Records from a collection
= = = = =

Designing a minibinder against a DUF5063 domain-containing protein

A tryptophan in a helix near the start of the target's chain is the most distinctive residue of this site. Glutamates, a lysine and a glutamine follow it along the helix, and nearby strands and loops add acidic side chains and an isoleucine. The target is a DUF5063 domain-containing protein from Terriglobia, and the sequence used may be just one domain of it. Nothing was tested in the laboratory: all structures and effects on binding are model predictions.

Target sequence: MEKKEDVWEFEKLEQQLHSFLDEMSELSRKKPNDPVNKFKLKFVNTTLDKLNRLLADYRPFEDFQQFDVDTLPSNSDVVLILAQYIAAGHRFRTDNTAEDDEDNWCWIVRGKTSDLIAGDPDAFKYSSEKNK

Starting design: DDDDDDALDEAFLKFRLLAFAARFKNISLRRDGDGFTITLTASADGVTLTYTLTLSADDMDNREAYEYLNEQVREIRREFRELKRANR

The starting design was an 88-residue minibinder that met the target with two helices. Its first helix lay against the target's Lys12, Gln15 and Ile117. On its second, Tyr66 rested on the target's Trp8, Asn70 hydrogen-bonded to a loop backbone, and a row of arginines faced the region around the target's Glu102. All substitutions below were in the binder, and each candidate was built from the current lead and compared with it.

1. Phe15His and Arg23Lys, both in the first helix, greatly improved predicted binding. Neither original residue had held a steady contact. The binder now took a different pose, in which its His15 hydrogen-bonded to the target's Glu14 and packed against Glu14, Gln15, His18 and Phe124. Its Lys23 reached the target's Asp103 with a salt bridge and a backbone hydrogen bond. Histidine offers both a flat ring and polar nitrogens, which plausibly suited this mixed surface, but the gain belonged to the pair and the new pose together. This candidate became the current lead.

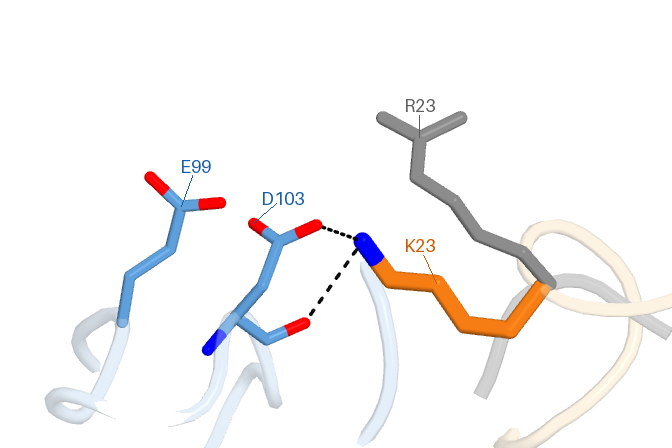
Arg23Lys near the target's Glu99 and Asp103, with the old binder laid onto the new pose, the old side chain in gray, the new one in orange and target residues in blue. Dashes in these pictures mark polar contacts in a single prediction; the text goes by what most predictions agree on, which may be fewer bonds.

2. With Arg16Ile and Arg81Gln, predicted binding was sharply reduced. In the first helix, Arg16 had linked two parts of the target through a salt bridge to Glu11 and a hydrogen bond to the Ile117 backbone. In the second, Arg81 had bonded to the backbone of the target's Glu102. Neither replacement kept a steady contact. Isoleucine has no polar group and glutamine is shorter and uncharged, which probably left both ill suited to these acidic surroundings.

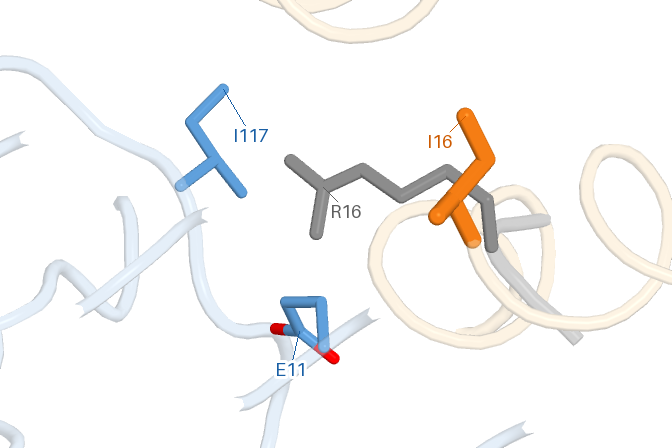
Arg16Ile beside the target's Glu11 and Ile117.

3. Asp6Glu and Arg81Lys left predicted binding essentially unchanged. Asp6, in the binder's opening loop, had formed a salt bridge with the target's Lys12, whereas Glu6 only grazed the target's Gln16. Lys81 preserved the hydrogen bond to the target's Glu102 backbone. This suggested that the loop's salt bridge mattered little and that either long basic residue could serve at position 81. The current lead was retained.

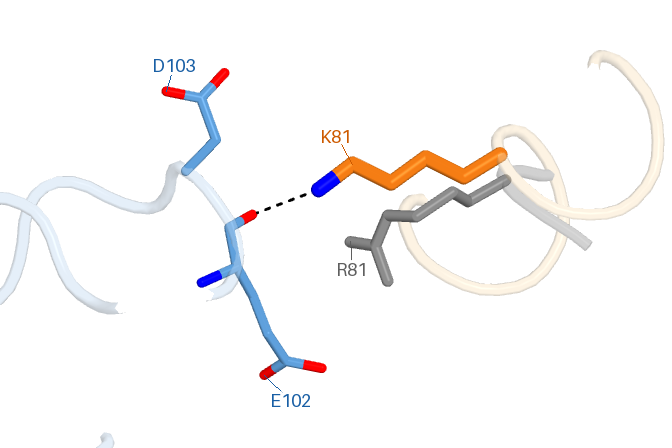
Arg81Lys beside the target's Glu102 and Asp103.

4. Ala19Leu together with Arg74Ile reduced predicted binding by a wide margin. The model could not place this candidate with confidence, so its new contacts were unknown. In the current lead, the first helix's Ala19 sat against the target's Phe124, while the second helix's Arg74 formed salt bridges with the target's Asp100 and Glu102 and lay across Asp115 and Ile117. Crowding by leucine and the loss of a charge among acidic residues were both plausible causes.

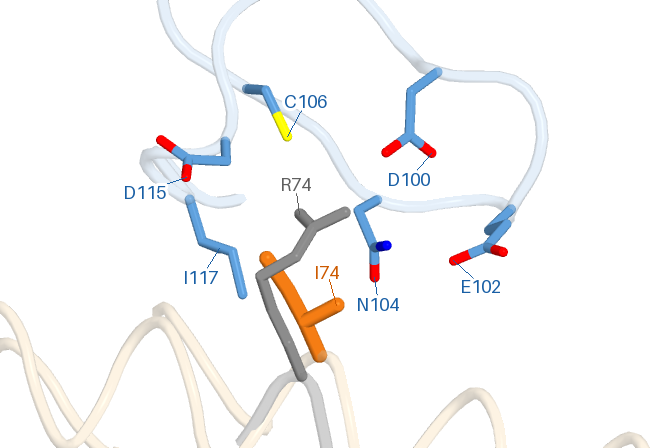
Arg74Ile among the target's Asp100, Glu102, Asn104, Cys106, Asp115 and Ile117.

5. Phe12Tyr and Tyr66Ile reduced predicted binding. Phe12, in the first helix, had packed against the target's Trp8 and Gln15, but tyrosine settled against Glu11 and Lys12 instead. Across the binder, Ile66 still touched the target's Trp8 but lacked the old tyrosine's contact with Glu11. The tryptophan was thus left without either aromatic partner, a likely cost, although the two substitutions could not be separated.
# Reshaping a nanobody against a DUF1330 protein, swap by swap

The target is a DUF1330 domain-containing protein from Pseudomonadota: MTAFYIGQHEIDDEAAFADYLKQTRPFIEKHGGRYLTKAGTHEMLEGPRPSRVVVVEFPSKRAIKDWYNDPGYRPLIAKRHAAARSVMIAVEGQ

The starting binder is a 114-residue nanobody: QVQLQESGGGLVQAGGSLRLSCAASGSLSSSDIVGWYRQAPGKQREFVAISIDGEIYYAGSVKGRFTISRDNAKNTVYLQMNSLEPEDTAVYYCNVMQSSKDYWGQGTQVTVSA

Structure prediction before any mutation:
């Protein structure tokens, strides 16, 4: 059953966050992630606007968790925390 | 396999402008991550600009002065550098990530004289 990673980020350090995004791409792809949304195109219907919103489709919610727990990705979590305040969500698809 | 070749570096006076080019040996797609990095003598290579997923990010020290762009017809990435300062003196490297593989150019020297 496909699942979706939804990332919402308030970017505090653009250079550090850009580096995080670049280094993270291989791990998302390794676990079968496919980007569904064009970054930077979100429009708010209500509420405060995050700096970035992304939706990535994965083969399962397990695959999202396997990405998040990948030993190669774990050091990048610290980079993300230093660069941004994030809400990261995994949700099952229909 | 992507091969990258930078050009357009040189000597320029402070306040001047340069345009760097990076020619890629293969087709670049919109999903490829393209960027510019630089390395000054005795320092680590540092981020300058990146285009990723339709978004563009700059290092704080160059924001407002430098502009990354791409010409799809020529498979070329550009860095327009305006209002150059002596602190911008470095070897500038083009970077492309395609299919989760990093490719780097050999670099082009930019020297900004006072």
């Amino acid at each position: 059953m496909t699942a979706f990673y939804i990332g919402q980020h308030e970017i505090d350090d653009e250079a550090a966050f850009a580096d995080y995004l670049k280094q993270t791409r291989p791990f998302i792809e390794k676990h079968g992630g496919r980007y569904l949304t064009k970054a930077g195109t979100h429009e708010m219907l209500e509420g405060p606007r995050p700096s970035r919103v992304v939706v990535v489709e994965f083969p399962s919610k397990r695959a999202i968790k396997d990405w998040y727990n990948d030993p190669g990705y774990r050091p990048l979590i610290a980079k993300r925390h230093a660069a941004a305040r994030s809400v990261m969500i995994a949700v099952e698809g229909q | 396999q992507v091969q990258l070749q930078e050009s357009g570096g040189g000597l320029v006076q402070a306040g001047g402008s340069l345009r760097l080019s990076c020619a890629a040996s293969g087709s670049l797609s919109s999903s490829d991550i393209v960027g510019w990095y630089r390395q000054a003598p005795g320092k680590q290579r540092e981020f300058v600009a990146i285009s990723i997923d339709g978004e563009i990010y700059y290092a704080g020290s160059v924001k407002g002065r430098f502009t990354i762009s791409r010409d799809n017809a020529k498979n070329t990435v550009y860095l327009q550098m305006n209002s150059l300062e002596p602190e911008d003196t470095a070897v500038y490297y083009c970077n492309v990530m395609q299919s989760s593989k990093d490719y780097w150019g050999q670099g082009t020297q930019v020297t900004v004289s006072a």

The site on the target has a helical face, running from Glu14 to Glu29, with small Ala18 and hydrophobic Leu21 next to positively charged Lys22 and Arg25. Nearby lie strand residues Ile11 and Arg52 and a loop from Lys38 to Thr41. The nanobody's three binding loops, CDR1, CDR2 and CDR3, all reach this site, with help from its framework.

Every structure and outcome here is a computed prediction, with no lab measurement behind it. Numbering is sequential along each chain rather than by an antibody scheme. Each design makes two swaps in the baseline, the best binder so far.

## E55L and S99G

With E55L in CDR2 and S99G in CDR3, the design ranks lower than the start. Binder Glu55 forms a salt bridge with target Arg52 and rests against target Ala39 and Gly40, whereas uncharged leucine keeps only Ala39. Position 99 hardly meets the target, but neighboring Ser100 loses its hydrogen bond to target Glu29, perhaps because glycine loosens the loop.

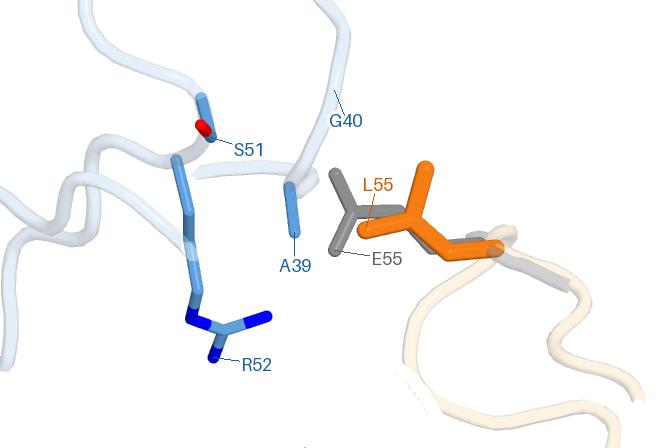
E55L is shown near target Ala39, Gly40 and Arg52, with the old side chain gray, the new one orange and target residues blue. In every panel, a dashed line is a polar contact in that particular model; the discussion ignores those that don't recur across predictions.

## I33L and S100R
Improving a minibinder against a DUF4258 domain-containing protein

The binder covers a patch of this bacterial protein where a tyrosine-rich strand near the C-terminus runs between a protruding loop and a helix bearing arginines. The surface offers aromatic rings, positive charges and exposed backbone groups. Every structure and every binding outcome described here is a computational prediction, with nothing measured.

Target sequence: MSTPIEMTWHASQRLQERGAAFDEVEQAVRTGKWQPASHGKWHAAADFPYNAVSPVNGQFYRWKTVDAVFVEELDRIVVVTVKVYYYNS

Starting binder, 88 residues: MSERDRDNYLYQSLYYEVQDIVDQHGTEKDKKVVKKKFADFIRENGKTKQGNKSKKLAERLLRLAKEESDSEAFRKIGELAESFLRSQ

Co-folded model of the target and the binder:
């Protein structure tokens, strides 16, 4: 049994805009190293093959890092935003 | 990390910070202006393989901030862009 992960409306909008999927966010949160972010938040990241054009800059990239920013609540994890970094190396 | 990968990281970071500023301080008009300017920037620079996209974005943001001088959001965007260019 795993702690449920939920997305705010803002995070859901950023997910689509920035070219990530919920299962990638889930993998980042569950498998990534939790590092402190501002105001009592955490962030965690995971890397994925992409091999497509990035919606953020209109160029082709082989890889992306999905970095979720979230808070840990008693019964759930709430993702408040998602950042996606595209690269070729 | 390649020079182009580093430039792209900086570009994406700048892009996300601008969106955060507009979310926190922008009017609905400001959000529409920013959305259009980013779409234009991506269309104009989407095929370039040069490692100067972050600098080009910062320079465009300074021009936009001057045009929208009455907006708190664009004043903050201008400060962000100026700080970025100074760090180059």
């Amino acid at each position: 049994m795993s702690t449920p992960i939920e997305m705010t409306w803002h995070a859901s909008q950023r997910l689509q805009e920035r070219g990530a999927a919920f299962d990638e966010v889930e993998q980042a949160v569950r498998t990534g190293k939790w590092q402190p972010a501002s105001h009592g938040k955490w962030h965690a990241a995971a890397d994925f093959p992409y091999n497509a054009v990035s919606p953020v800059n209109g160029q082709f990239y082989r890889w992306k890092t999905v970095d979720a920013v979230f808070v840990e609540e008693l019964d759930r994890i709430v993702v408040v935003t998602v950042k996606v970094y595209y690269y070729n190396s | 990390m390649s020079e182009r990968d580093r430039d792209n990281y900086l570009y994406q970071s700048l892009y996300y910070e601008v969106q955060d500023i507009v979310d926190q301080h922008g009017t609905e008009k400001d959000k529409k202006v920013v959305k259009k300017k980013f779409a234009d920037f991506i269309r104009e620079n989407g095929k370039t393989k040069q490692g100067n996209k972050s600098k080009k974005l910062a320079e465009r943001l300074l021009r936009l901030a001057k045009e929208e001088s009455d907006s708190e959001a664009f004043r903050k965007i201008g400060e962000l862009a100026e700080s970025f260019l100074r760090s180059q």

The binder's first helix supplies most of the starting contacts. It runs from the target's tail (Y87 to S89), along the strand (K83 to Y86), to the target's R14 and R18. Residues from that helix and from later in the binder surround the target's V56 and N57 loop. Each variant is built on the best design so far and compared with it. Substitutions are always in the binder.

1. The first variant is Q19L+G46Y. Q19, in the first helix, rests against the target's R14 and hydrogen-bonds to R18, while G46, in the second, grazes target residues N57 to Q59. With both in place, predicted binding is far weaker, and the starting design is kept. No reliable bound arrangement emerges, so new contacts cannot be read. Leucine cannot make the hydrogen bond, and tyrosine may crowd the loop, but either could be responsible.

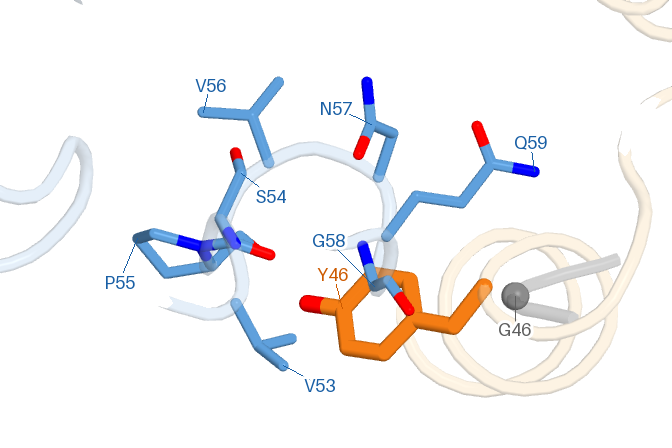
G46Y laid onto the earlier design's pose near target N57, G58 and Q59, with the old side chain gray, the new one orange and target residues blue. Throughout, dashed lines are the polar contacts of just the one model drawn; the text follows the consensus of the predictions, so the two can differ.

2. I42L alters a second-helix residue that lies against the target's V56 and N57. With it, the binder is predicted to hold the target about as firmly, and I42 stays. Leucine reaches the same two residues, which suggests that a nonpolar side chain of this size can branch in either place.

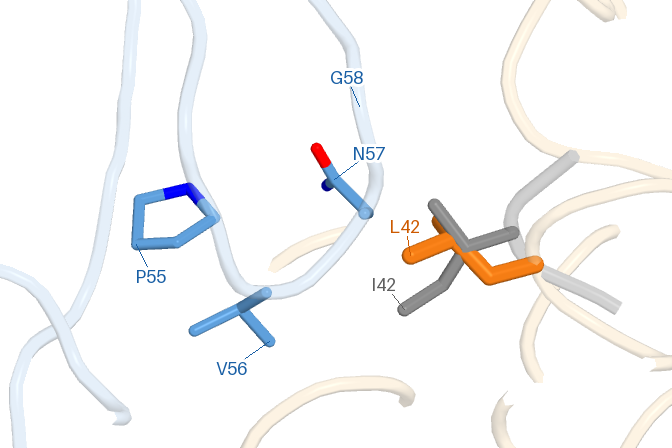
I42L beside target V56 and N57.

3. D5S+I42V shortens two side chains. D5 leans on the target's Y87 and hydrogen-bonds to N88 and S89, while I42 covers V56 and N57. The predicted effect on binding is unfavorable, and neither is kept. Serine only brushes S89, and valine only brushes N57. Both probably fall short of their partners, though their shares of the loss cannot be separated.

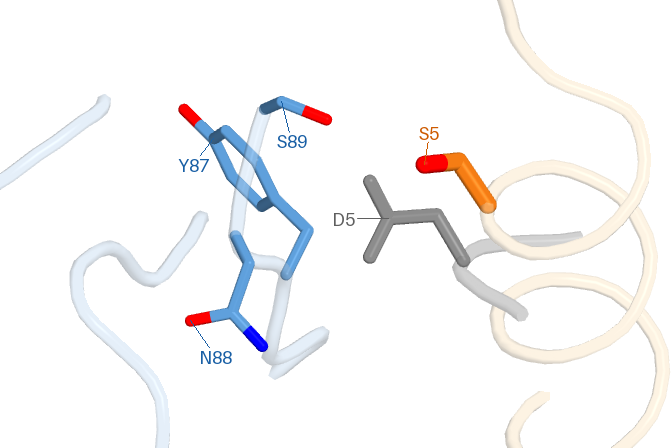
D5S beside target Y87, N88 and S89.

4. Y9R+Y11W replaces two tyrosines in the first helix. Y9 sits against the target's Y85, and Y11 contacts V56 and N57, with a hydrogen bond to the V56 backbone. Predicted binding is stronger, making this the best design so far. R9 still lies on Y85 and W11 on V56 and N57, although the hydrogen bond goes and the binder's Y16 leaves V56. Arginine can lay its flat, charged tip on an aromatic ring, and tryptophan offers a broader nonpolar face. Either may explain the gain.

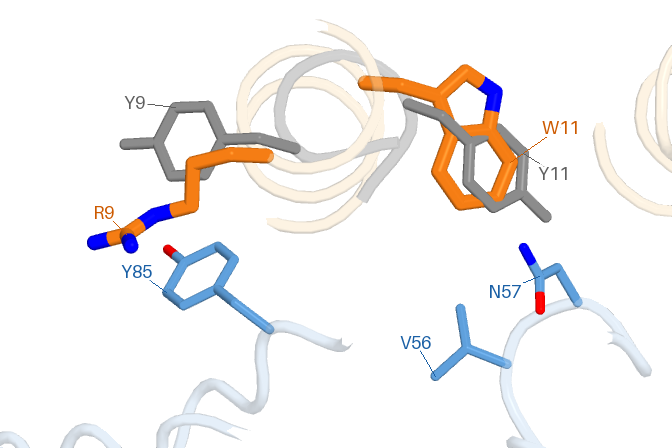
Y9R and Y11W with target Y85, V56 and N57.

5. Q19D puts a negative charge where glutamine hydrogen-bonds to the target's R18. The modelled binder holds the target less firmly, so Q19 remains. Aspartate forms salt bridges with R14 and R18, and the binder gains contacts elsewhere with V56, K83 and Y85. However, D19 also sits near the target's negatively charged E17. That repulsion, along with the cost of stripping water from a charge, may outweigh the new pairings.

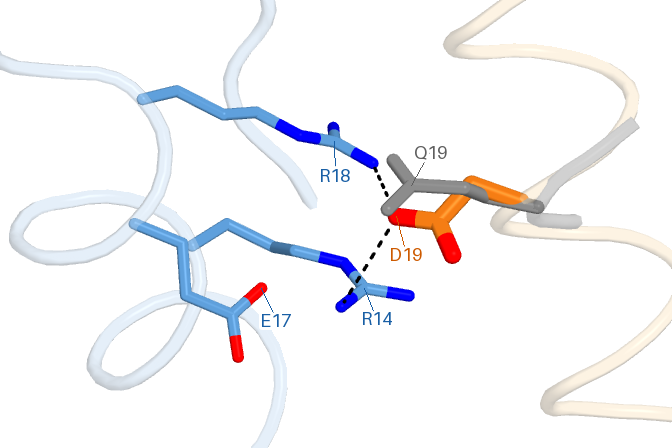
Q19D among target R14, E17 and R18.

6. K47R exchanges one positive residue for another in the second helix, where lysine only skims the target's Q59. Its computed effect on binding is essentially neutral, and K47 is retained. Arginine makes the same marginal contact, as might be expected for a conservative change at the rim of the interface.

= = = = =

**Brief:** The word to look for is "onto"; copy out every line of the entries that holds it.

**Solution below:**
Arg23Lys near the target's Glu99 and Asp103, with the old binder laid onto the new pose, the old side chain in gray, the new one in orange and target residues in blue. Dashes in these pictures mark polar contacts in a single prediction; the text goes by what most predictions agree on, which may be fewer bonds.
G46Y laid onto the earlier design's pose near target N57, G58 and Q59, with the old side chain gray, the new one orange and target residues blue. Throughout, dashed lines are the polar contacts of just the one model drawn; the text follows the consensus of the predictions, so the two can differ.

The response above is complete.